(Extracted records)
┏━━
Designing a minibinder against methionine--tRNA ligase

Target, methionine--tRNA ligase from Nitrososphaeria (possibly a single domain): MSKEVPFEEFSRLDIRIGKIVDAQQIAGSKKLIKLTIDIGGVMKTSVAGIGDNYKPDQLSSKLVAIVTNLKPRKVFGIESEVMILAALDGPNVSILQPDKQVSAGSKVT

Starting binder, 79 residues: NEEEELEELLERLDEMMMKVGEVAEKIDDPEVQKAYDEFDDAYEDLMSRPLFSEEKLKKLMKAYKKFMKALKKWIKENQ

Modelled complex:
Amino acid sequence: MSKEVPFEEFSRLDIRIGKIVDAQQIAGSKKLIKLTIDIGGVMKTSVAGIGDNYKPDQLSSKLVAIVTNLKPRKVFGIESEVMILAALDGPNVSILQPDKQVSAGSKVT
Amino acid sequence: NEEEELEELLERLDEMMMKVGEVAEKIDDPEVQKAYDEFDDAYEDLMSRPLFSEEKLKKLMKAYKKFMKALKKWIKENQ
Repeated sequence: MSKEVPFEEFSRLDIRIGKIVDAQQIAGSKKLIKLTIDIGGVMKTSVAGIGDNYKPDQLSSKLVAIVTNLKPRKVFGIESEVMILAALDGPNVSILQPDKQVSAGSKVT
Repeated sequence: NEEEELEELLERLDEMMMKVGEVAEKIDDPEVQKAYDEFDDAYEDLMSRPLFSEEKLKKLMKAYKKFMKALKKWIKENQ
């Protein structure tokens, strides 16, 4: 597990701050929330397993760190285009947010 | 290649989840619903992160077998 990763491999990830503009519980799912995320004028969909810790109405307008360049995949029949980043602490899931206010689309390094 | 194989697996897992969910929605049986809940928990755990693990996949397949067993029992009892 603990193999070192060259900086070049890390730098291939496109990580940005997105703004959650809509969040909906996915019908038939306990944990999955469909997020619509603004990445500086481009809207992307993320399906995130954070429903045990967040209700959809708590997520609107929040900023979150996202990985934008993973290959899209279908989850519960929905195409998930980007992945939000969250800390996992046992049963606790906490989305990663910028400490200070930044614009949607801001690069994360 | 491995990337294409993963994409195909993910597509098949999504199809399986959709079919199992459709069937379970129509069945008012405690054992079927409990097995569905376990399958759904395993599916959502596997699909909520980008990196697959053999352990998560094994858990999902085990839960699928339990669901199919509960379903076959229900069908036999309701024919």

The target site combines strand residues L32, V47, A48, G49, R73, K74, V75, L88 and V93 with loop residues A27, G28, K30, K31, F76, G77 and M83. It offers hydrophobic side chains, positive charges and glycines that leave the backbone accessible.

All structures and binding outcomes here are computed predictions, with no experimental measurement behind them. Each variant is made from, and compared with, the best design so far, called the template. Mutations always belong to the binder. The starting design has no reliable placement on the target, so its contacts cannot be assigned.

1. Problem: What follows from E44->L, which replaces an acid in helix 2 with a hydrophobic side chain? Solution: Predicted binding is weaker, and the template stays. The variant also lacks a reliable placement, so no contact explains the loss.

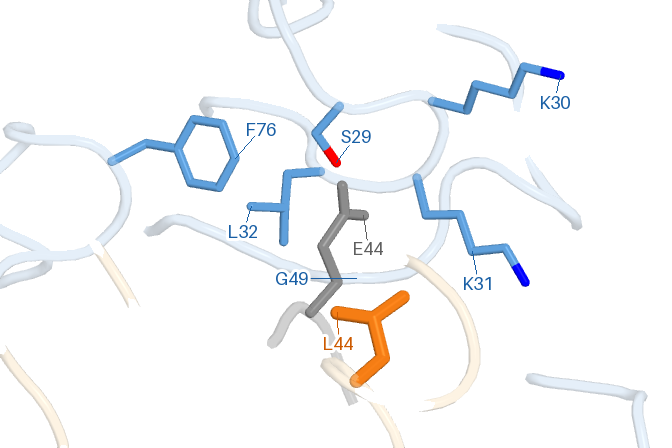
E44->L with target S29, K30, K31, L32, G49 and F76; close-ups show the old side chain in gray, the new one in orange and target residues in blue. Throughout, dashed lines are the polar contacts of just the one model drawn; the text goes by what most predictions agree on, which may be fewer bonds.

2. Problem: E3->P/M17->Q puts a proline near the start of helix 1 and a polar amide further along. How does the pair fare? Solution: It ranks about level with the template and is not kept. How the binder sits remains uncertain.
┗━━
Task brief — Copy out the lines above from the line containing "1. Problem: What" through the line containing "E44->L with target", exactly, and keep the pictures out.

Output for this exercise —
1. Problem: What follows from E44->L, which replaces an acid in helix 2 with a hydrophobic side chain? Solution: Predicted binding is weaker, and the template stays. The variant also lacks a reliable placement, so no contact explains the loss.

E44->L with target S29, K30, K31, L32, G49 and F76; close-ups show the old side chain in gray, the new one in orange and target residues in blue. Throughout, dashed lines are the polar contacts of just the one model drawn; the text goes by what most predictions agree on, which may be fewer bonds.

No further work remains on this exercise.